(click on photos to enlarge)
- Over 500 men off benefit April 15th, 232 from Midland, 123 from Penetang
- Frank Doherty elected president of Midland Rotary Club, John Jory is vice-president
- Trucks to replace rail for express and mail in most of North Simcoe, late night & early morning passenger trains also cancelled
- Bell starts changeover of dial plates in Penetang, number only dials replaced with number & letter dials
- More than 2,000 attend Midland Lions Club ice revue “Tropical Heat” at Arena Gardens
- Fundraising to furnish the new addition to St. Andrew’s Hospital in Midland now over $130,000.00
- 21 inches of snow in last week’s severe storm
- Only one paper this week due to Good Friday being a statutory holiday
Quartet from MPDHS won the invitational section of the school boy bonspiel in Owen Sound last week. Skip John Scott holding the trophy, Ross Hastings, Ken Gauthier and Peter Moreau.
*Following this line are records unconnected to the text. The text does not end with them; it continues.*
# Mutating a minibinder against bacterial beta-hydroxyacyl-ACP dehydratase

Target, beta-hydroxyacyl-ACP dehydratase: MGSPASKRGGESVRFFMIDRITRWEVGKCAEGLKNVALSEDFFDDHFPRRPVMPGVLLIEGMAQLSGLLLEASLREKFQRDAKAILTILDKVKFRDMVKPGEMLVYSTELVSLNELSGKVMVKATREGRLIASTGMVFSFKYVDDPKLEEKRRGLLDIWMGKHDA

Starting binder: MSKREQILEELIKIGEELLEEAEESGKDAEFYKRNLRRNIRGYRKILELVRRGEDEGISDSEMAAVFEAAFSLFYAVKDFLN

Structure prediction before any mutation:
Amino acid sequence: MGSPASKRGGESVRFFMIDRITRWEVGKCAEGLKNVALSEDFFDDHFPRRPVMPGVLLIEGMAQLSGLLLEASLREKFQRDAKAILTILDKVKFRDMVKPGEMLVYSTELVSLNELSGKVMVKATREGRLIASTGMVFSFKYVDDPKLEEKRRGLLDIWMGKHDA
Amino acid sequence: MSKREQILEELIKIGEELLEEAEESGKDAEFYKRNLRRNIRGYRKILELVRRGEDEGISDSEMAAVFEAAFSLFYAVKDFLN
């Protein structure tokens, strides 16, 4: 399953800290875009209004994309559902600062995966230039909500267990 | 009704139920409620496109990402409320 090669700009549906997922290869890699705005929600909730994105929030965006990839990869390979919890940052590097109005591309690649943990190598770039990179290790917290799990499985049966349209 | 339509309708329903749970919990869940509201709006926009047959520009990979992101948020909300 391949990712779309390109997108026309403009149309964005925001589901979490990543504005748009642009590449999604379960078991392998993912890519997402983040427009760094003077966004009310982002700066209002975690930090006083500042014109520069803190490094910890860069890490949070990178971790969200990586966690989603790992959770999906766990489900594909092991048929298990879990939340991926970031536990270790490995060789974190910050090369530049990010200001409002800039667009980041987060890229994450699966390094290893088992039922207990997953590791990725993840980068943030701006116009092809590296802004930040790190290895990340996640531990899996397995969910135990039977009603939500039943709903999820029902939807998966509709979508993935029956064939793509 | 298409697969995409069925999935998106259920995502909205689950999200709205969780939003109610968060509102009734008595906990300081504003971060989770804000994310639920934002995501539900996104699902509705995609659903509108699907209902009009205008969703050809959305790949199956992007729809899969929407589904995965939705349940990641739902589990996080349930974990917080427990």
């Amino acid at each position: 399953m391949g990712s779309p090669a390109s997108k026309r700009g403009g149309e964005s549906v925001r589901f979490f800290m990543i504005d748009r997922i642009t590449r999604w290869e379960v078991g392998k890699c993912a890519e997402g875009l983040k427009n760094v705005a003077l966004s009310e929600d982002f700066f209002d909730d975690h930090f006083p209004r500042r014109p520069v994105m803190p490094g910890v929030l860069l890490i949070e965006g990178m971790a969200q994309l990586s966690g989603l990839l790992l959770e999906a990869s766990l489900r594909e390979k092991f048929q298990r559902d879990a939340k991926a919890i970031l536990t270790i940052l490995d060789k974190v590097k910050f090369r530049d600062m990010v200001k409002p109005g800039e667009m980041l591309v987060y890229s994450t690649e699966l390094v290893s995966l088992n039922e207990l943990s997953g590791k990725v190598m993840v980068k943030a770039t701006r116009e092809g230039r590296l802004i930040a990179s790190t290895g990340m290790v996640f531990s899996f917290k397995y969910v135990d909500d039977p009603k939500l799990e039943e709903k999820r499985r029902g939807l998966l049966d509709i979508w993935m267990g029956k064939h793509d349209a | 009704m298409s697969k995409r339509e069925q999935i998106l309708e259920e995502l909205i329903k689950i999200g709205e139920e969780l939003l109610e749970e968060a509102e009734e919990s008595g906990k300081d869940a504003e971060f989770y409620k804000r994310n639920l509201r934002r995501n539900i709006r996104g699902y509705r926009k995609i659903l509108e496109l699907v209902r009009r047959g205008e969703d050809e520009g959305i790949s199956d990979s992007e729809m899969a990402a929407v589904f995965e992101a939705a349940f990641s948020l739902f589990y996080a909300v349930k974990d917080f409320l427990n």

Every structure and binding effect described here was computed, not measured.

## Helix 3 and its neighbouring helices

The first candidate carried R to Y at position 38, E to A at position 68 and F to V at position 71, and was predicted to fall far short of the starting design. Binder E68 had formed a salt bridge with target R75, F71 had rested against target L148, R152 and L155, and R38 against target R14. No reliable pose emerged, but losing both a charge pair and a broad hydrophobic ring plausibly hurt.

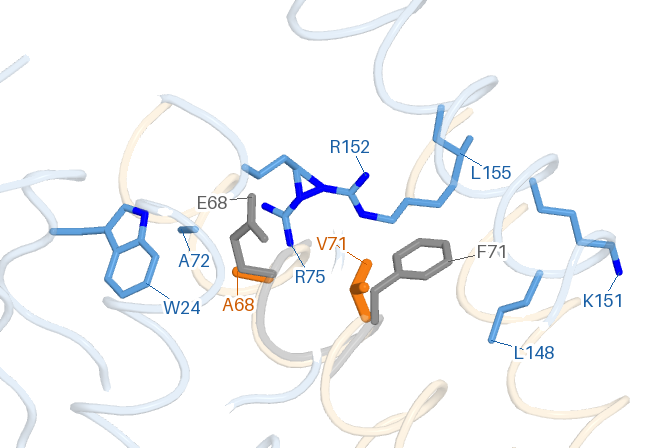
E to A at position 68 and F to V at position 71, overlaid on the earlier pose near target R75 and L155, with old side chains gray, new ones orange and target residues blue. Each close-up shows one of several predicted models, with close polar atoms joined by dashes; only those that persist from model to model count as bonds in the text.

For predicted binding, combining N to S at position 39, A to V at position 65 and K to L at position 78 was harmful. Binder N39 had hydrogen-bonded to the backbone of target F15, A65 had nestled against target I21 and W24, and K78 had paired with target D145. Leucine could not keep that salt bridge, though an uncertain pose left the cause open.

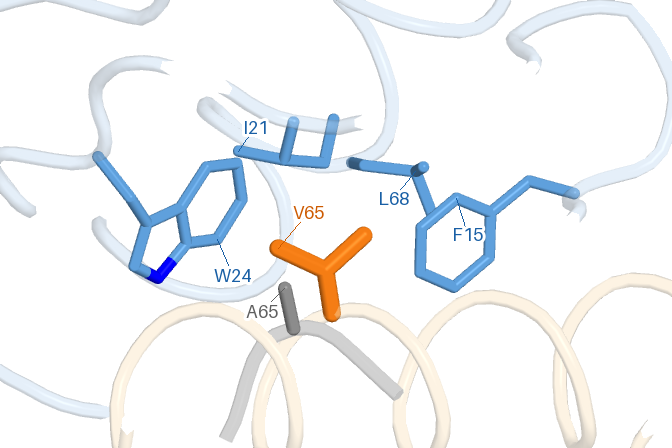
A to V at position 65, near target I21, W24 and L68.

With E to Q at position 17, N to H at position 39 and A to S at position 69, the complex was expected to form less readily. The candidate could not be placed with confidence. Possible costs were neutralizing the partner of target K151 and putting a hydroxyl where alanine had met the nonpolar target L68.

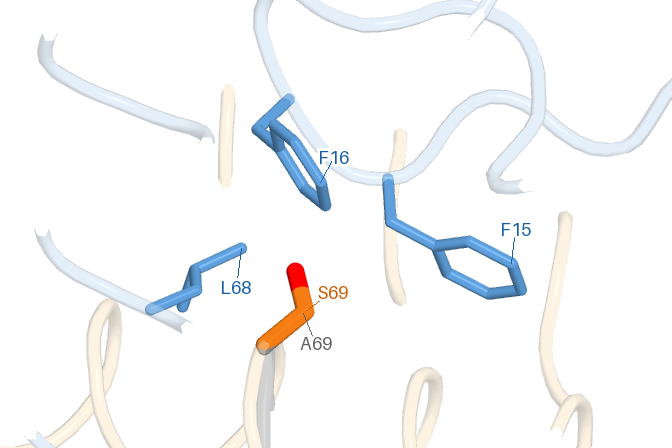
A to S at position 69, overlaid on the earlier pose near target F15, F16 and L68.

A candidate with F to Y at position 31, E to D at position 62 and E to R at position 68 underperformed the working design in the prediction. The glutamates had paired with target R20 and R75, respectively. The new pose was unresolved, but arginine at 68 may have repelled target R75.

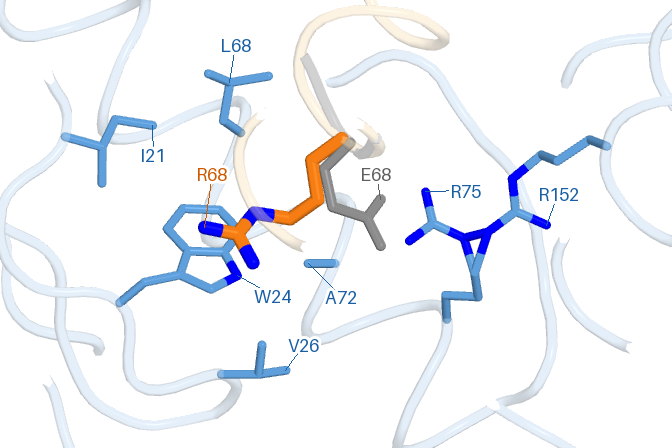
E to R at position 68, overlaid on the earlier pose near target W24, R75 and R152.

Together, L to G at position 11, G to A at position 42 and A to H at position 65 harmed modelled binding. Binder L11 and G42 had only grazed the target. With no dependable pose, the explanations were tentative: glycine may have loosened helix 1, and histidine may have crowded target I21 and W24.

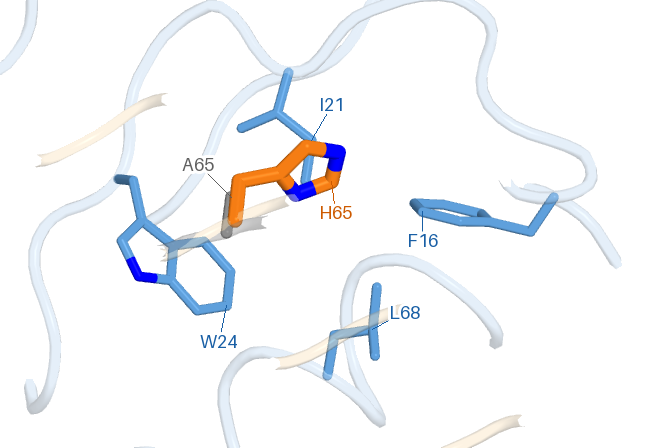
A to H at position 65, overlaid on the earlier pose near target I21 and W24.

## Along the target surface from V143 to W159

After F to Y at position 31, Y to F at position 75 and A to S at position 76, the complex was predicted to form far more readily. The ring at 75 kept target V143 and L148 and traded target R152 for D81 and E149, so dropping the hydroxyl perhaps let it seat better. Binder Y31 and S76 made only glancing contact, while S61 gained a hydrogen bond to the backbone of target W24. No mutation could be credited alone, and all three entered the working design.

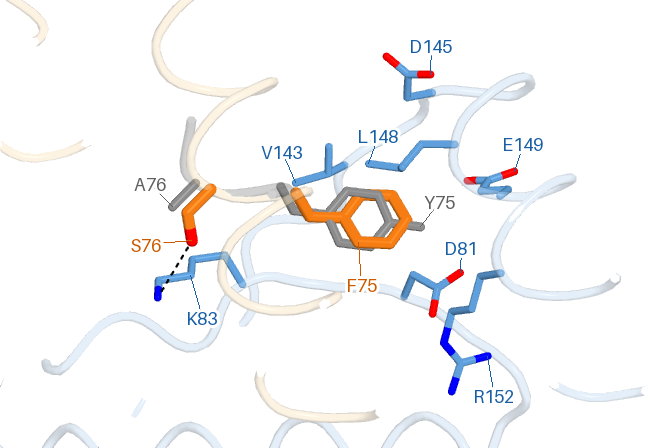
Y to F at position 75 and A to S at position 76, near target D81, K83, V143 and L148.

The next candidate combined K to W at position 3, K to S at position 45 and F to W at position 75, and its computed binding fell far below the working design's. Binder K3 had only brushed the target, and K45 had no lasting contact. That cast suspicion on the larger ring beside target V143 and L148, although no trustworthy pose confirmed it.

Accompanied by their teachers, Miss Helen Laidlaw and John Yelland, grade 2 and 3 students from Regent Public School visit Artie Gardiner’s sugar bush near Wyebridge. Bonnie Leclair, 7, is reluctant to sample the sap being offered by John Barber, 8. The little flies make it taste better!
Gudrun Mandler, 8, and Siegrid Mandler, 9, enjoy the fresh maple syrup, the siblings recently arrived from Germany with their parents who work at the Leitz plant in Midland.
John Anderson with a huge tank of sap on a sleigh, Elizabeth Boldt, Mary Taylor, Ross Palmer and Dickie Puddicombe inspect the fresh sap.
Charles Burton Edwards and his wife, Jessie May Smeltzer celebrate their 50th wedding anniversary. Charlie was born at Conc. 1 Tay Twp. near Wyebridge on December 21st, 1879. After attending Rankin’s School he worked on his father’s farm before going “steamboating” for five years, tiring of that he got a job at Gidley’s Boat Works in Penetang where he stayed for nine years. He then held a similar position at Monette Boat Works in Bracebridge for a few years, returning to Gidleys for another seven years. Leaving the boat business to became a building contractor in Toronto a trade he followed for fifteen years. During the war he served as a pattern maker at DeHavilland Aircraft working on the famed wooden Mosquitoe bombers, staying there until he retired in 1947.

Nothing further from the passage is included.